Search the entries for lines that contain the word "likely", and report each one found.

====

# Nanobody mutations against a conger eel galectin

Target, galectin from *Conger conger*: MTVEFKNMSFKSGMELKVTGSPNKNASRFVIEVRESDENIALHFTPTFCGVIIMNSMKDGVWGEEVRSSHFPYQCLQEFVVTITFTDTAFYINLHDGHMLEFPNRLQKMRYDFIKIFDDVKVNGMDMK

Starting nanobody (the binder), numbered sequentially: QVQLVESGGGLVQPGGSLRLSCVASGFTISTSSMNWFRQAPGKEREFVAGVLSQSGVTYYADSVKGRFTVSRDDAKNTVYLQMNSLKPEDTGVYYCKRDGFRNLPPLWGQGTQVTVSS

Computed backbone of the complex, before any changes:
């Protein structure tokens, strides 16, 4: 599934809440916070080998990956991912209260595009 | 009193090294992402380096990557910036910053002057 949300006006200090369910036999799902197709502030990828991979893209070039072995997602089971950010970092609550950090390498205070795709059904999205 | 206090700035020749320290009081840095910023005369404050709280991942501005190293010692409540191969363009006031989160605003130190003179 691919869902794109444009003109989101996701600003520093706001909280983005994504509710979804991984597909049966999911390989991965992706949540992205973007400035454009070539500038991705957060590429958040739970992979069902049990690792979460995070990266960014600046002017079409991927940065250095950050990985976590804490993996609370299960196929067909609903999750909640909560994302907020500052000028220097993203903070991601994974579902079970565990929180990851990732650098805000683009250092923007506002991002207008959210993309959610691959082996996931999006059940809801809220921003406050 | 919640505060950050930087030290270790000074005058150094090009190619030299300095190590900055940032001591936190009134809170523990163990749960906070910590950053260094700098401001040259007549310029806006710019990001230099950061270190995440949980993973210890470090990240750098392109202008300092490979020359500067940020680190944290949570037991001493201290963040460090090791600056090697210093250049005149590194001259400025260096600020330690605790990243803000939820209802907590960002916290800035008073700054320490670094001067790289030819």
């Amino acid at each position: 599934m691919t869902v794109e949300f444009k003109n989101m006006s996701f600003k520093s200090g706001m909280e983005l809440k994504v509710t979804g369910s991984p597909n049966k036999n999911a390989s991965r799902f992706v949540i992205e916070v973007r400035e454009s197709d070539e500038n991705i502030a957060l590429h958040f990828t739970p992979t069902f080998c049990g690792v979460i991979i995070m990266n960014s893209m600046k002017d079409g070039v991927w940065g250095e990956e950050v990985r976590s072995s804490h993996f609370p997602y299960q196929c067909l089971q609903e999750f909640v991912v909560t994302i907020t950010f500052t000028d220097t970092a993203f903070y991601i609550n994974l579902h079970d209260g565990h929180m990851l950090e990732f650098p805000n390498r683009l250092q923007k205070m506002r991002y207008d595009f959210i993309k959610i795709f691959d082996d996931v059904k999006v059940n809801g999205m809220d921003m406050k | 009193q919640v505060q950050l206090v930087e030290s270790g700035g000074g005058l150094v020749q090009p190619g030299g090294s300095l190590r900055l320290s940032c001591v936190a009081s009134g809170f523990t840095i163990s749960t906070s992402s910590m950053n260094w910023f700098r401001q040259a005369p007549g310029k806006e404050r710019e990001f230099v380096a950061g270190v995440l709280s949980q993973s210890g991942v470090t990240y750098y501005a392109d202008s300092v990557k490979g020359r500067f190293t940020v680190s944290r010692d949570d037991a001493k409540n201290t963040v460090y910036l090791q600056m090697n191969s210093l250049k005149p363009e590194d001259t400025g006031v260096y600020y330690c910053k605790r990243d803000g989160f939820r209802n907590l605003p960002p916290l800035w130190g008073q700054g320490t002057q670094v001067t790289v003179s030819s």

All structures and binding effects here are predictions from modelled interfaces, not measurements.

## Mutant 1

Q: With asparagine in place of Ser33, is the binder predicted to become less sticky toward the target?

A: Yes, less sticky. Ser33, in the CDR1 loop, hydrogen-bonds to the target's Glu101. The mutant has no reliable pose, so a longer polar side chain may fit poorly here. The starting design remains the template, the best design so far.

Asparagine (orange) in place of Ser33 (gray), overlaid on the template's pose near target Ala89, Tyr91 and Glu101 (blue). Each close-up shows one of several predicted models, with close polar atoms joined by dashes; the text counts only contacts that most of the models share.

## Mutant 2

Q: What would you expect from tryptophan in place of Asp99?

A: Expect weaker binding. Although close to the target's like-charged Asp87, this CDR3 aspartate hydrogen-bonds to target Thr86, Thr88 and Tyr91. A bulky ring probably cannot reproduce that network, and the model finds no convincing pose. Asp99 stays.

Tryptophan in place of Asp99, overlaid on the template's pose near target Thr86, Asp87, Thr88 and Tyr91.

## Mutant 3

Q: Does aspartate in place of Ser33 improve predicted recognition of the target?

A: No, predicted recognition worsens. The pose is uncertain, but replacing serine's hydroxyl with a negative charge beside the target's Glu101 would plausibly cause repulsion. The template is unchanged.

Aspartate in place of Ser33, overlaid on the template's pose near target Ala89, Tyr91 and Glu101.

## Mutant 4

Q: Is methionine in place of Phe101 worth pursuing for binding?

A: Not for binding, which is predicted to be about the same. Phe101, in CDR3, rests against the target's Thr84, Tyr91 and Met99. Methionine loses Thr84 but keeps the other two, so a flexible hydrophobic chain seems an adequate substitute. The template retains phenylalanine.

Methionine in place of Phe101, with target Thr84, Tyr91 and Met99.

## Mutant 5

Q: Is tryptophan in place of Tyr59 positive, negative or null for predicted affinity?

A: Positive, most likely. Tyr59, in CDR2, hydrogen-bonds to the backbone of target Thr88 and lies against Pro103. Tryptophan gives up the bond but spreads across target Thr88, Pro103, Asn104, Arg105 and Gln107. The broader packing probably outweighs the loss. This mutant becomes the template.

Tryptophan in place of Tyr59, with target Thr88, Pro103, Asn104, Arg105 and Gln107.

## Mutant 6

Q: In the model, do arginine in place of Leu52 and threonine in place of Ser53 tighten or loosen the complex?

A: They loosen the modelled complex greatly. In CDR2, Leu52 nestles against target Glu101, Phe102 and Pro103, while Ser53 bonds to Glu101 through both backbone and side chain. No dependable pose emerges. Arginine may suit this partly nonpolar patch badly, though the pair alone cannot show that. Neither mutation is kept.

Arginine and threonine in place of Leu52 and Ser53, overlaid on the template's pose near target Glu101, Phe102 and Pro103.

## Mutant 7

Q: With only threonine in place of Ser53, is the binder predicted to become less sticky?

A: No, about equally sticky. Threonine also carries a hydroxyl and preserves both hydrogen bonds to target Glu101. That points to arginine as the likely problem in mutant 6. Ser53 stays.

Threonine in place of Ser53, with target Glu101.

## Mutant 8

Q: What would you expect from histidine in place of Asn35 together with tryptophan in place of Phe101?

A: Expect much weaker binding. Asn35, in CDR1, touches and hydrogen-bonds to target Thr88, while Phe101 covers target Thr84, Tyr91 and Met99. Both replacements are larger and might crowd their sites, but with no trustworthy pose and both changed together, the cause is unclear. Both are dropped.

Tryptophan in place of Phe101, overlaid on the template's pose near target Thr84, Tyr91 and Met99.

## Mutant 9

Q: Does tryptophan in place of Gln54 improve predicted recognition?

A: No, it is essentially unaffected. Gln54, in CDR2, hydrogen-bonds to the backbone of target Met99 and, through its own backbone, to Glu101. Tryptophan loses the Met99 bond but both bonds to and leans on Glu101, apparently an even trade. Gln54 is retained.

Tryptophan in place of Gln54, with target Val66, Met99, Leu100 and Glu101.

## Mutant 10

====

- _Output for this task_
A: Positive, most likely. Tyr59, in CDR2, hydrogen-bonds to the backbone of target Thr88 and lies against Pro103. Tryptophan gives up the bond but spreads across target Thr88, Pro103, Asn104, Arg105 and Gln107. The broader packing probably outweighs the loss. This mutant becomes the template.
A: No, about equally sticky. Threonine also carries a hydroxyl and preserves both hydrogen bonds to target Glu101. That points to arginine as the likely problem in mutant 6. Ser53 stays.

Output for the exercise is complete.